* **YOUR OBJECTIVE**: From the entries, filter out every line that lacks "binding" and copy the rest.

****

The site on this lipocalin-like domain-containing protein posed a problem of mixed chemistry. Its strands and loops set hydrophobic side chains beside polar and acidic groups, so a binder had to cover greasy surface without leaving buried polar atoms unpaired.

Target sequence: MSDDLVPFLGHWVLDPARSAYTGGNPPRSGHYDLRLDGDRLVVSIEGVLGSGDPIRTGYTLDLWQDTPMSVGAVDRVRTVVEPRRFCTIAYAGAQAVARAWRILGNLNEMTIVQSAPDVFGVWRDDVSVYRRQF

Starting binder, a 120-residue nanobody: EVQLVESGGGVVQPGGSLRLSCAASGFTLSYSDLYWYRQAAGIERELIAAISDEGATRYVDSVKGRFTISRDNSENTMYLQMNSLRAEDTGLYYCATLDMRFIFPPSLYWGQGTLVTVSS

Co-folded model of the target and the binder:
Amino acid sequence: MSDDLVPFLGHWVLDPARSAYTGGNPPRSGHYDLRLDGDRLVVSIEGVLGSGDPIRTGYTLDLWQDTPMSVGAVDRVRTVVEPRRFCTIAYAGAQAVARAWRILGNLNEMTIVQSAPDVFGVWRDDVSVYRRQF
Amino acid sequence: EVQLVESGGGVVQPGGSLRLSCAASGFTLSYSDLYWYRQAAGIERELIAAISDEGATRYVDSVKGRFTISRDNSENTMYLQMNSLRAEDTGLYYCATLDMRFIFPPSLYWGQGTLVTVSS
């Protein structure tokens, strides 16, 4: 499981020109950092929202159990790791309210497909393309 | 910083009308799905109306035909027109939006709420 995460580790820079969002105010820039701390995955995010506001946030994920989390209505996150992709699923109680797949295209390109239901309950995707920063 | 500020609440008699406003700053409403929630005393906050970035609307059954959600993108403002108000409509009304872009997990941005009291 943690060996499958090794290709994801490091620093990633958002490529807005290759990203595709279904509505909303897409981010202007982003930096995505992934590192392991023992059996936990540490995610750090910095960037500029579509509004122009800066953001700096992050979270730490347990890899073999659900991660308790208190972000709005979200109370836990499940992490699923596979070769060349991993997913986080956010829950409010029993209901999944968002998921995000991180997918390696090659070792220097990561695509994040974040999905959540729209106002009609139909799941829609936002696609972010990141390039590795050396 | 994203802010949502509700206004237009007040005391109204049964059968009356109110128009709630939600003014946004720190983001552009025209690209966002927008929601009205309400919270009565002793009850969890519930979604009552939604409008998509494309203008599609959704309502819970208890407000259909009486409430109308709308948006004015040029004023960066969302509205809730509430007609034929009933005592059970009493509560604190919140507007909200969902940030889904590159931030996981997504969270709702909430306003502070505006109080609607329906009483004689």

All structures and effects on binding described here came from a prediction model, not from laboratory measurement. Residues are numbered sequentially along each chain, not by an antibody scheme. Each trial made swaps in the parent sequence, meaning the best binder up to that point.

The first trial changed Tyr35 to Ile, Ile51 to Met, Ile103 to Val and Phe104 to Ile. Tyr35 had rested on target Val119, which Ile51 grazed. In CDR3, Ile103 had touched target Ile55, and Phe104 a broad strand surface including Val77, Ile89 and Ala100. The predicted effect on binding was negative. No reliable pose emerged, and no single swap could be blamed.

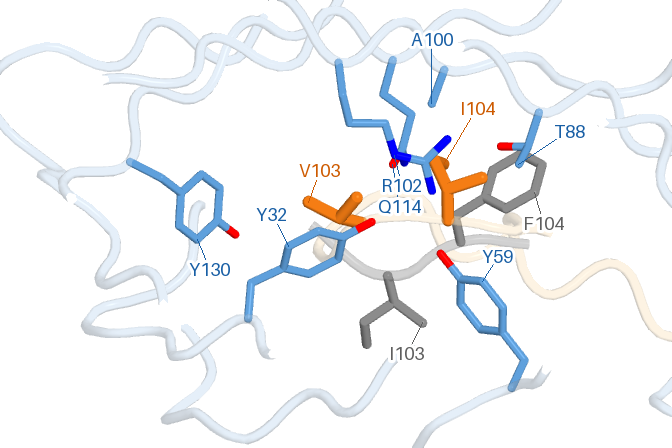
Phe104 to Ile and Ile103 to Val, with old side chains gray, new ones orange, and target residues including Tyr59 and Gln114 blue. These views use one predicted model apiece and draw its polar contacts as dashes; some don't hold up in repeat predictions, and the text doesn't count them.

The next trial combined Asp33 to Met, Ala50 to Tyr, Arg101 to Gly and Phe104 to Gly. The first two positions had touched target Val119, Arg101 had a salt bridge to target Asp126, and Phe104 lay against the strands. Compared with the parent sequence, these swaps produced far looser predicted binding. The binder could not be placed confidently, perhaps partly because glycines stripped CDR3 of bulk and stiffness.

****

* **EXERCISE RESULT**:
All structures and effects on binding described here came from a prediction model, not from laboratory measurement. Residues are numbered sequentially along each chain, not by an antibody scheme. Each trial made swaps in the parent sequence, meaning the best binder up to that point.
The first trial changed Tyr35 to Ile, Ile51 to Met, Ile103 to Val and Phe104 to Ile. Tyr35 had rested on target Val119, which Ile51 grazed. In CDR3, Ile103 had touched target Ile55, and Phe104 a broad strand surface including Val77, Ile89 and Ala100. The predicted effect on binding was negative. No reliable pose emerged, and no single swap could be blamed.
The next trial combined Asp33 to Met, Ala50 to Tyr, Arg101 to Gly and Phe104 to Gly. The first two positions had touched target Val119, Arg101 had a salt bridge to target Asp126, and Phe104 lay against the strands. Compared with the parent sequence, these swaps produced far looser predicted binding. The binder could not be placed confidently, perhaps partly because glycines stripped CDR3 of bulk and stiffness.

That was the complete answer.